From the summit, walk a very exposed 30 feet or so to the NE end of the summit and locate a pair of shiny bolts. From here it is 5 rappels to the ground. Contrary to what has been posted elsewhere, it is not 6 rappels and the so called "Fatty Metolius bolts" were never found nor are they needed. Below is a description of the descent route from the summit:
Rappel | Photo | Vertical Length | Description |
1 | 160 feet | Rap from the shiny bolts at the northeast end of the summit. Try to work slightly to the climbers left and locate the second set of bolts on a small ledge. | |
2 | 170 feet | Rap from the second set of god bolts to the large grassy ledge below. Pass by some old slings around a chalkstone on the way down. Once on the ledge walk 50 feet along the ledge to the south and locate the next anchor above a chimney. It's exposed clipping the anchor. Do not rappel into the huge gully below! | |
3 | 180 feet | Rap from the anchor over the void. One of the hangers is homemade hanger and the other is a modern ring bolt. Pass up the large grassy ledge (Second Terrace) at about 160 feet and aim for the big horn about 20' below. Just below this horn are the next bolts and there is a small ledge to stand on | |
4 | 200 feet | Rap from the bolts just below the second terrace down over a vertical drop to the first terrace which is the huge ledge at the top of the first pitch. The final set of bolts is about 30 feet to the climbers right.

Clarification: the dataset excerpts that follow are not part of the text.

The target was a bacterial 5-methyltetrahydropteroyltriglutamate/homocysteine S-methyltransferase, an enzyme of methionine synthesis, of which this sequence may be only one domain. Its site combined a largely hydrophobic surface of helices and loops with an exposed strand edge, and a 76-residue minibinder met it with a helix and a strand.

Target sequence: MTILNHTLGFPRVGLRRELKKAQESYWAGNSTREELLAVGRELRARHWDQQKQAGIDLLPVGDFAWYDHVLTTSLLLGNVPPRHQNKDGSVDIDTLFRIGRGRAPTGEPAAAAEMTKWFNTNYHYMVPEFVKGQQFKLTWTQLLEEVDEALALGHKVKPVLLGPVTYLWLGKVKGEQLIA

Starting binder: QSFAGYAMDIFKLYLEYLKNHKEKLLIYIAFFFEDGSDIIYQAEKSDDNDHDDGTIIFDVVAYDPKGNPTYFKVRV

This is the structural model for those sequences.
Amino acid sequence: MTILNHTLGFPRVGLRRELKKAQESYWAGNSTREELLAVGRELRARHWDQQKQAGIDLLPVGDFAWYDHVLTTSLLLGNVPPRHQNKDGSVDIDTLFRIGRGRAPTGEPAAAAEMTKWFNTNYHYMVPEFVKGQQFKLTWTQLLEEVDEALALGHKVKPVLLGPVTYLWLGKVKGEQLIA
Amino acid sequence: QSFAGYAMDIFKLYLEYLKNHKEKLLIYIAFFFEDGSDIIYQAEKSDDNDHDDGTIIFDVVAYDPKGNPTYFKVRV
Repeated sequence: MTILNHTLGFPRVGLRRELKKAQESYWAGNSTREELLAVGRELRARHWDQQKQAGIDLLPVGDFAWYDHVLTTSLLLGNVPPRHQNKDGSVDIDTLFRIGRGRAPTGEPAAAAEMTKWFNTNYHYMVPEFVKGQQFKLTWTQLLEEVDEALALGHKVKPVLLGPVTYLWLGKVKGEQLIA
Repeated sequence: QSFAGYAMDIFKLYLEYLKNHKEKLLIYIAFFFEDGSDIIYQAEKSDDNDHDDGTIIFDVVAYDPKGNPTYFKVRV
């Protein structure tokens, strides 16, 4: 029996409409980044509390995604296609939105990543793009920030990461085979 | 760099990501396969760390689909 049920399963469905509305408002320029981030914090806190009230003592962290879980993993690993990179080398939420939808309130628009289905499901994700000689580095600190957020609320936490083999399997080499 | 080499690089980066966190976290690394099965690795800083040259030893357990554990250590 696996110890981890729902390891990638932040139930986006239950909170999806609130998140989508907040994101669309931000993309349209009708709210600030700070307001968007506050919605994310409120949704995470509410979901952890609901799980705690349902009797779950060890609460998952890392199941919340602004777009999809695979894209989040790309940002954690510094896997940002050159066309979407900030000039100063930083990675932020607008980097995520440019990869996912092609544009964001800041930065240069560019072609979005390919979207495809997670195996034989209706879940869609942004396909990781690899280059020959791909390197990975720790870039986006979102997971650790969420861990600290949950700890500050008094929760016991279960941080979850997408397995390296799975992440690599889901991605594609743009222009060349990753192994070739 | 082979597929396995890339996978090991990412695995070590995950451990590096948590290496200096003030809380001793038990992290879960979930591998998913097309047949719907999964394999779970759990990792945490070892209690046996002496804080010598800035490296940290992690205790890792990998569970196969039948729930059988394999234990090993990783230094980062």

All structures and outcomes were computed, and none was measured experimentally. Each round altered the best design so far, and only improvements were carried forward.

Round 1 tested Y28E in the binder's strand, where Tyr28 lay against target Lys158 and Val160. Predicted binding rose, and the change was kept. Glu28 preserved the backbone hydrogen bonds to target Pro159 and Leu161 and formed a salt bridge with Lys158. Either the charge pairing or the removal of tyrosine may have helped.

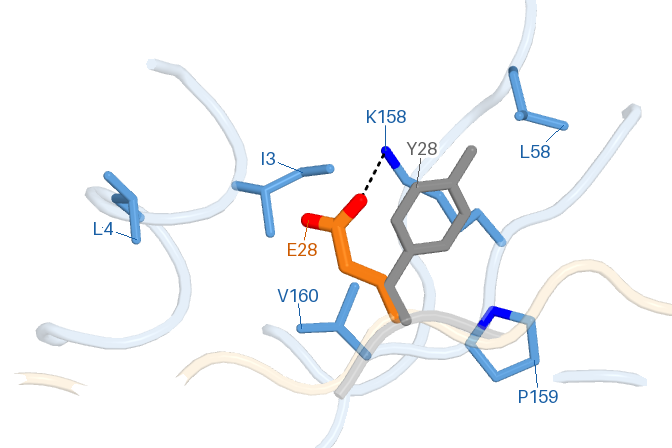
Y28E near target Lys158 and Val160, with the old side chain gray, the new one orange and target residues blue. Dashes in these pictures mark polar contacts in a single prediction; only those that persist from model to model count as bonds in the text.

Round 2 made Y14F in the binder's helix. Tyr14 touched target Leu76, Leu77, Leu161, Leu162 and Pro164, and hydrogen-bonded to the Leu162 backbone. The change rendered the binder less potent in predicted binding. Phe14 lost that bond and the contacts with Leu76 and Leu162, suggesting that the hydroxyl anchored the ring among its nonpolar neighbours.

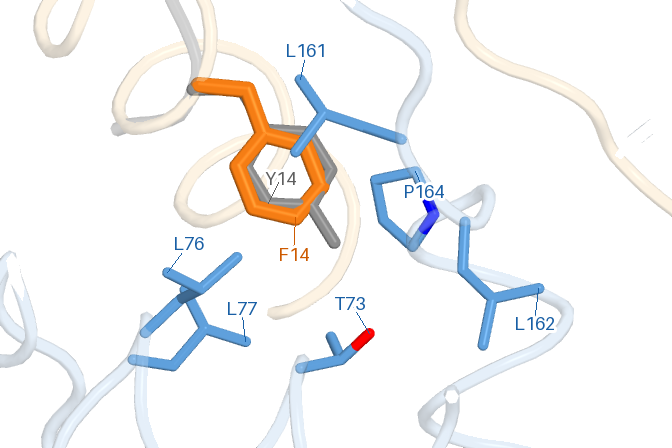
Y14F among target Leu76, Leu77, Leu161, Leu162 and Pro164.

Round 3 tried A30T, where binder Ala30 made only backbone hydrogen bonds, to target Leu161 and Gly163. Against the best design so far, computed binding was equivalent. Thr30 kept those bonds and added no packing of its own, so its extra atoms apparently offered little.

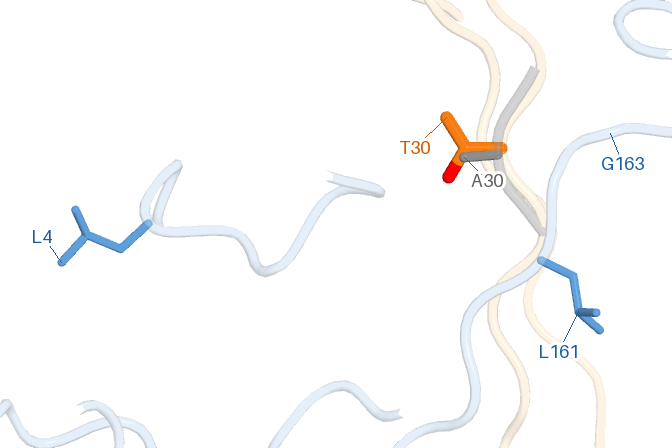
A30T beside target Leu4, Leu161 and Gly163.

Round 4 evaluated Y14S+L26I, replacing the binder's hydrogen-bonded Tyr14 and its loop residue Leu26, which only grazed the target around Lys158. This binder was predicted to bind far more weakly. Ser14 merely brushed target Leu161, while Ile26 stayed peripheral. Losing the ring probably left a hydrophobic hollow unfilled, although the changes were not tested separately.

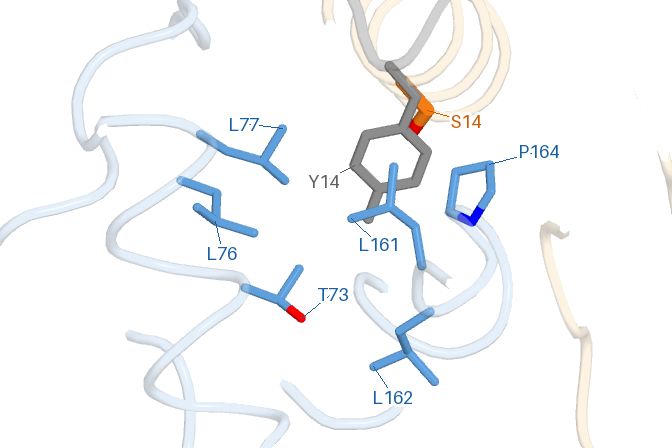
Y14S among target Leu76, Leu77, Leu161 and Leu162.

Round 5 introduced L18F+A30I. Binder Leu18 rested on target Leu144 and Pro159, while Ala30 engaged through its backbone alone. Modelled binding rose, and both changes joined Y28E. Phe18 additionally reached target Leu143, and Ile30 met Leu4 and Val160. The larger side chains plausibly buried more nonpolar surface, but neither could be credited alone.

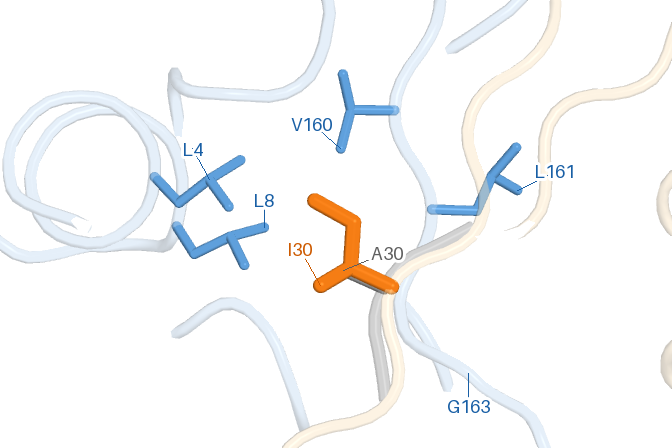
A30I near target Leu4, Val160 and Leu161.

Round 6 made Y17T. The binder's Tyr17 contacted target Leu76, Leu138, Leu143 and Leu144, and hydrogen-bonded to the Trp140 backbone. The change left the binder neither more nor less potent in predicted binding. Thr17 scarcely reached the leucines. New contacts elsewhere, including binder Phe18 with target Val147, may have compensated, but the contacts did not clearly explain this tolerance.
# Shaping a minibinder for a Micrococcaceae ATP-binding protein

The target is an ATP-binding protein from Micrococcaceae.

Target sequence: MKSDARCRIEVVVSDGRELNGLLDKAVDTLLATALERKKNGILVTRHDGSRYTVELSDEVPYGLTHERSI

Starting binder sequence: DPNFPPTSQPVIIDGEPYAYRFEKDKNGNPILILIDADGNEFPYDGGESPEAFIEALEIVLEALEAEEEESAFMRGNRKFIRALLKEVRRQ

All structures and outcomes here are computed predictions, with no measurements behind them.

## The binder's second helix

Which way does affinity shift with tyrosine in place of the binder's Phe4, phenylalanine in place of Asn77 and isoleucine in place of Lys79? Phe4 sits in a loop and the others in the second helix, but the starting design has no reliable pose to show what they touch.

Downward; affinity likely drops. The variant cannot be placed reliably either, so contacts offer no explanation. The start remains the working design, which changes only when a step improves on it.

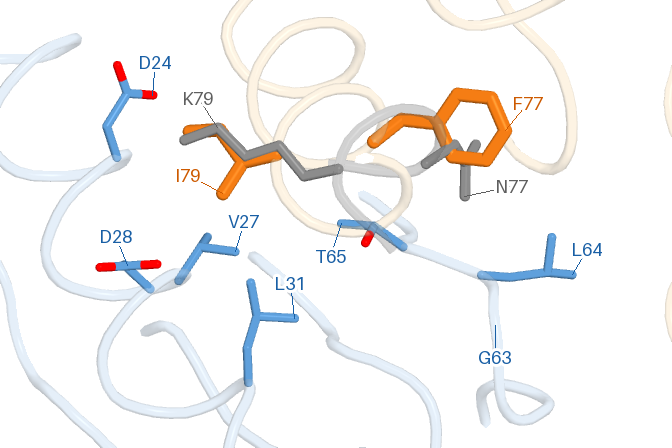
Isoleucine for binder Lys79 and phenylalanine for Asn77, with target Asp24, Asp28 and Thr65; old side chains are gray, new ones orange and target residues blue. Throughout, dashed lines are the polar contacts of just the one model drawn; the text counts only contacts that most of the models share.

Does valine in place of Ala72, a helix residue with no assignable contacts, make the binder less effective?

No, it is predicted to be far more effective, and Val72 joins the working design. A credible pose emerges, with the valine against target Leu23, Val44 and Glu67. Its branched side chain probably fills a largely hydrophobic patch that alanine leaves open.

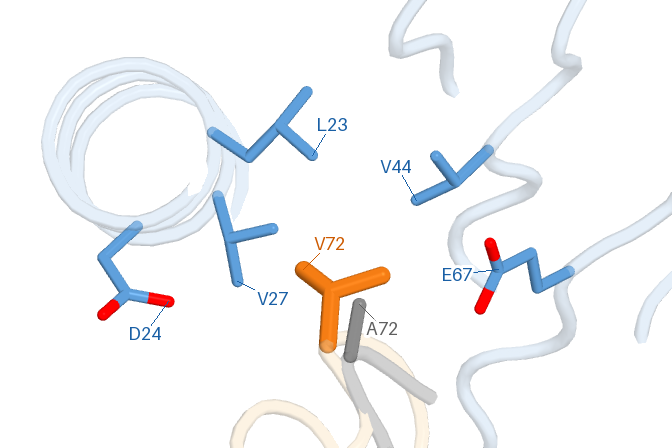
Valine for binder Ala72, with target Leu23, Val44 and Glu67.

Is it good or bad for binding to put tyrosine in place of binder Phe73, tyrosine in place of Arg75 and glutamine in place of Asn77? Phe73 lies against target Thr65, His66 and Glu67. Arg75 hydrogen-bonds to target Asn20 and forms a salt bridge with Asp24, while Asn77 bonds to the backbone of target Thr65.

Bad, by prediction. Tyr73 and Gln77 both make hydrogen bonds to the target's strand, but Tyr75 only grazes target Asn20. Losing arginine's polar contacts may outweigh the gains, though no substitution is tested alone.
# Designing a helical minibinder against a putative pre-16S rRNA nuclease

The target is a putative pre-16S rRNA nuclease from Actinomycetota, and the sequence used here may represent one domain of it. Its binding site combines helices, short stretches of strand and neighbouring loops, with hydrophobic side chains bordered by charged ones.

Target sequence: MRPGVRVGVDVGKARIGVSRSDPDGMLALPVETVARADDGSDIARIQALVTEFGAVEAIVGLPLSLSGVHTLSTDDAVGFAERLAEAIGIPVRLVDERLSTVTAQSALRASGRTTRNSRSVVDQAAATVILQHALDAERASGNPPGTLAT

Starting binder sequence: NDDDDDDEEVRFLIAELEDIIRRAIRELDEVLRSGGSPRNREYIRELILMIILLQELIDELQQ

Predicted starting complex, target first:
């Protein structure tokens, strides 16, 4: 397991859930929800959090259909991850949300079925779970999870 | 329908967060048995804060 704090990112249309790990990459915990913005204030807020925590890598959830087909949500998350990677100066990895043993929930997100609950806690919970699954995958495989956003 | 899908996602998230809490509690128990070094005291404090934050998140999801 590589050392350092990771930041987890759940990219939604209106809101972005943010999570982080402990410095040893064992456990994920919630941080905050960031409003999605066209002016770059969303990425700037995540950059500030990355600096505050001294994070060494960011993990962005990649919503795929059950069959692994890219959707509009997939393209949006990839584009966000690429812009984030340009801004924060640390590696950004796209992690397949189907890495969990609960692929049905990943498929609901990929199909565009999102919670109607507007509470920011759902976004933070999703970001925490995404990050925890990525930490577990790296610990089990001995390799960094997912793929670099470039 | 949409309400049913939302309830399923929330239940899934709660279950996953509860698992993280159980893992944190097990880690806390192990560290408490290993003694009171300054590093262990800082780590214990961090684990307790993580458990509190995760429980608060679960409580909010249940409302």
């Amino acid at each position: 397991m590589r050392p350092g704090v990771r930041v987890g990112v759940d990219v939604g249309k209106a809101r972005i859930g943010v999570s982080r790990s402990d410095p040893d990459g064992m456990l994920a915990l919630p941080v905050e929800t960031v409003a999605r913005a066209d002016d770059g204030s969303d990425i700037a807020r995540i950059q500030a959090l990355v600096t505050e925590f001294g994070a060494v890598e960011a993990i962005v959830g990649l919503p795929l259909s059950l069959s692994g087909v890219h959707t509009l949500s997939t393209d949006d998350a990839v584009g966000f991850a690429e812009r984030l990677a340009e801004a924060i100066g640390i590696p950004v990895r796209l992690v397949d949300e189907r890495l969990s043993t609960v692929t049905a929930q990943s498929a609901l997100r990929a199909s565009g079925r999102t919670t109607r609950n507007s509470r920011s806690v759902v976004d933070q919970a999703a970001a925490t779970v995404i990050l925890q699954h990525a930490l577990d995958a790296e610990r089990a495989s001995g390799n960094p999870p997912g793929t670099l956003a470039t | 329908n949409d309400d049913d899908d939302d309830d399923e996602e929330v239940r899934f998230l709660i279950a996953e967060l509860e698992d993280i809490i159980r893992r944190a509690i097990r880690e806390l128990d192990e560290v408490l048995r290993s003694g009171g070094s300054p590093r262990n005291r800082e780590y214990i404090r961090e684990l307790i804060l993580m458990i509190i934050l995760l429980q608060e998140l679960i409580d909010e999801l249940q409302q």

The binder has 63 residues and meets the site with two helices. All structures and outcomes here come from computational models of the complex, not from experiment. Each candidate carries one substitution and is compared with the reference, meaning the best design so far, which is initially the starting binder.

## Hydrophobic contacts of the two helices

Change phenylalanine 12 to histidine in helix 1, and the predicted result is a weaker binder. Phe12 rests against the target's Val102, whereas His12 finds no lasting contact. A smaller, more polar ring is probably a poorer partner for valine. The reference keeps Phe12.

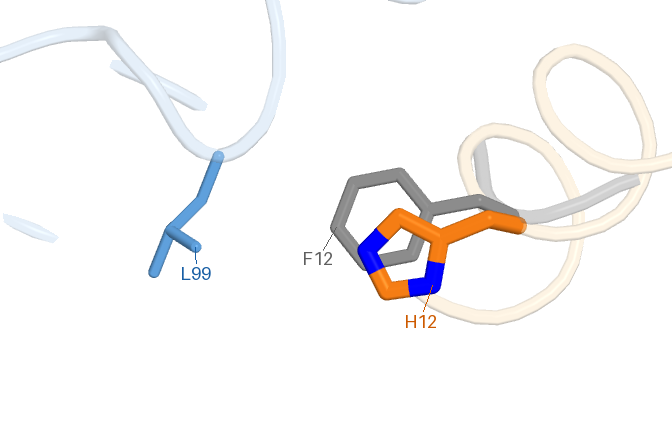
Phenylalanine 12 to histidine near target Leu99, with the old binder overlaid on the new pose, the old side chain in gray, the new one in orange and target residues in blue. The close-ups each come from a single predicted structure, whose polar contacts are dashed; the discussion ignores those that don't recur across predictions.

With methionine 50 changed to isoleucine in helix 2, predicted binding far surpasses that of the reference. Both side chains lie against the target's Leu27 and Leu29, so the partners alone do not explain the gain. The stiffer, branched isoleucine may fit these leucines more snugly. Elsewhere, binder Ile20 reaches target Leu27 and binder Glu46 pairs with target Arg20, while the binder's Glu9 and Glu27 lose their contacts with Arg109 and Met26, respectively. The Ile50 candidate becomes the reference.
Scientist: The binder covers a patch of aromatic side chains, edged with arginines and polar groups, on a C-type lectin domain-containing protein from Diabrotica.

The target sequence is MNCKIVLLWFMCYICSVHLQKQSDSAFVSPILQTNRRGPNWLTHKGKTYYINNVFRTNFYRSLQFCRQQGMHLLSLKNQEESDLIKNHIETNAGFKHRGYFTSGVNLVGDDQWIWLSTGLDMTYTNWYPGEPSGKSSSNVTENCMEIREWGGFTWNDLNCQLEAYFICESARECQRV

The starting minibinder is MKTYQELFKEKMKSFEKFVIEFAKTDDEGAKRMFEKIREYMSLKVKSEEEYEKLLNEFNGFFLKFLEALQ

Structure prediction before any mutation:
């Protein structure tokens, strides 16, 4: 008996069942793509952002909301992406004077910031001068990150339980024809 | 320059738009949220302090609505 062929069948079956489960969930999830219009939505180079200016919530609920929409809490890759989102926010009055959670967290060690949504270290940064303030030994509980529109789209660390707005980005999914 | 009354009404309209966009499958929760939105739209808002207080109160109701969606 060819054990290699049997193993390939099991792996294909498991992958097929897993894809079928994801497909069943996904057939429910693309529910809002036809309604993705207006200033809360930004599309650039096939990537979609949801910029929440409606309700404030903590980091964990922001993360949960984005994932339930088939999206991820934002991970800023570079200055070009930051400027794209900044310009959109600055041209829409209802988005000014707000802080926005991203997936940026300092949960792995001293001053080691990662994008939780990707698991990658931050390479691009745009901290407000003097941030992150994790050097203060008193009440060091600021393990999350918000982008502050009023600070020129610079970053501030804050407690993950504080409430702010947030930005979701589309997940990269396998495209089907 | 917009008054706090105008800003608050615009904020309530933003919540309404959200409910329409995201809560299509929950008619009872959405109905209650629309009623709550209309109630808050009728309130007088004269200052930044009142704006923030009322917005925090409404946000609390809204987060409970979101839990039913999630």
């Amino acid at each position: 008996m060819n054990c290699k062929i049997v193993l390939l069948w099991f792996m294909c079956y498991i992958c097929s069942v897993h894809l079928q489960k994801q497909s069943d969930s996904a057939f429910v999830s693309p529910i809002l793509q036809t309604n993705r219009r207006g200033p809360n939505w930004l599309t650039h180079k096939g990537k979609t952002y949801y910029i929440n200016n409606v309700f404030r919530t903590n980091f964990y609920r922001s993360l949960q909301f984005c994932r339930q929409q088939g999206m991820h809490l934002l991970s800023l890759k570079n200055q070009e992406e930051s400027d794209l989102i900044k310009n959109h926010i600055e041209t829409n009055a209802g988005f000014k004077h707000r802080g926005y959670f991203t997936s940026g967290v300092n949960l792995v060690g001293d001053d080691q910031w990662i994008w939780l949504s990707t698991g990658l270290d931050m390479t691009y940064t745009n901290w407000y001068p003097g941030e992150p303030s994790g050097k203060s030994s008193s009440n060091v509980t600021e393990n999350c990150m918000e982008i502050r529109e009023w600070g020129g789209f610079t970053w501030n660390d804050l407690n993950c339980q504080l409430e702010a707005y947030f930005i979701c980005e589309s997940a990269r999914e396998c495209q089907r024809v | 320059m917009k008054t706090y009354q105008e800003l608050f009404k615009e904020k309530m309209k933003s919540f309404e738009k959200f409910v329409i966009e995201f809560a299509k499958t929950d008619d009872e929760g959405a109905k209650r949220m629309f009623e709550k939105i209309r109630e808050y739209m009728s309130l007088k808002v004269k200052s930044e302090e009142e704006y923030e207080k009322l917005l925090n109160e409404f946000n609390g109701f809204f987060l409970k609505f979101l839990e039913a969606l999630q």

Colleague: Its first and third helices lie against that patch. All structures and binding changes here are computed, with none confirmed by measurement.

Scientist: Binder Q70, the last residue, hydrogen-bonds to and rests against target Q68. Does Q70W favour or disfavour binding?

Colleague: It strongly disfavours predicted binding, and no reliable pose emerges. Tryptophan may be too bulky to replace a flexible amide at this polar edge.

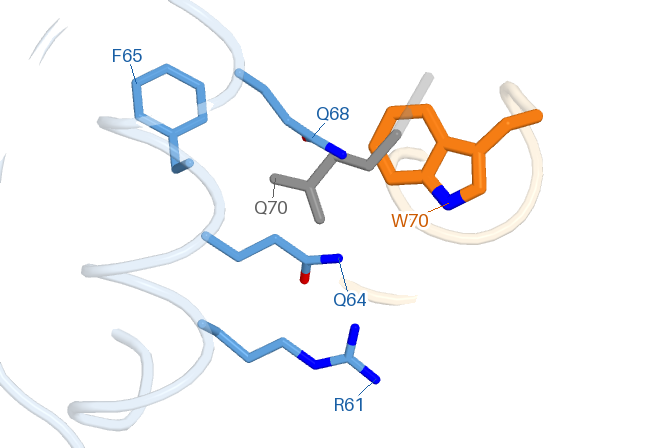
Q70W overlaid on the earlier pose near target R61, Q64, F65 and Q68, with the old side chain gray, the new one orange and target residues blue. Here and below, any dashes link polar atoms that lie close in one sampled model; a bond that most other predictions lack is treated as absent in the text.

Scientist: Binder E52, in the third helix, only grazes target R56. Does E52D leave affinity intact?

This is the longest rappel and your double 60 meter ropes should barely make it. | |
5 | 180 feet | Rap from the final set of bolts to the ground. This final rappel brings you very close to the start of the route so you do not have to carry all your gear up the climb. You can pick up extra approach gear you left at the base after this final rappel with only a few minutes of extra effort. Watch for the goats and marmots who like to chew up gear though! |
Two sets of BD Camelots 0.3" - 3", a set of stoppers and hexes up to three inches will get the job done. Helmets are recommended as always. Lots of people on this route. Snow is found on the approach until mid-June so ice axes, snowshoes, crampons etc. may be needed in early season.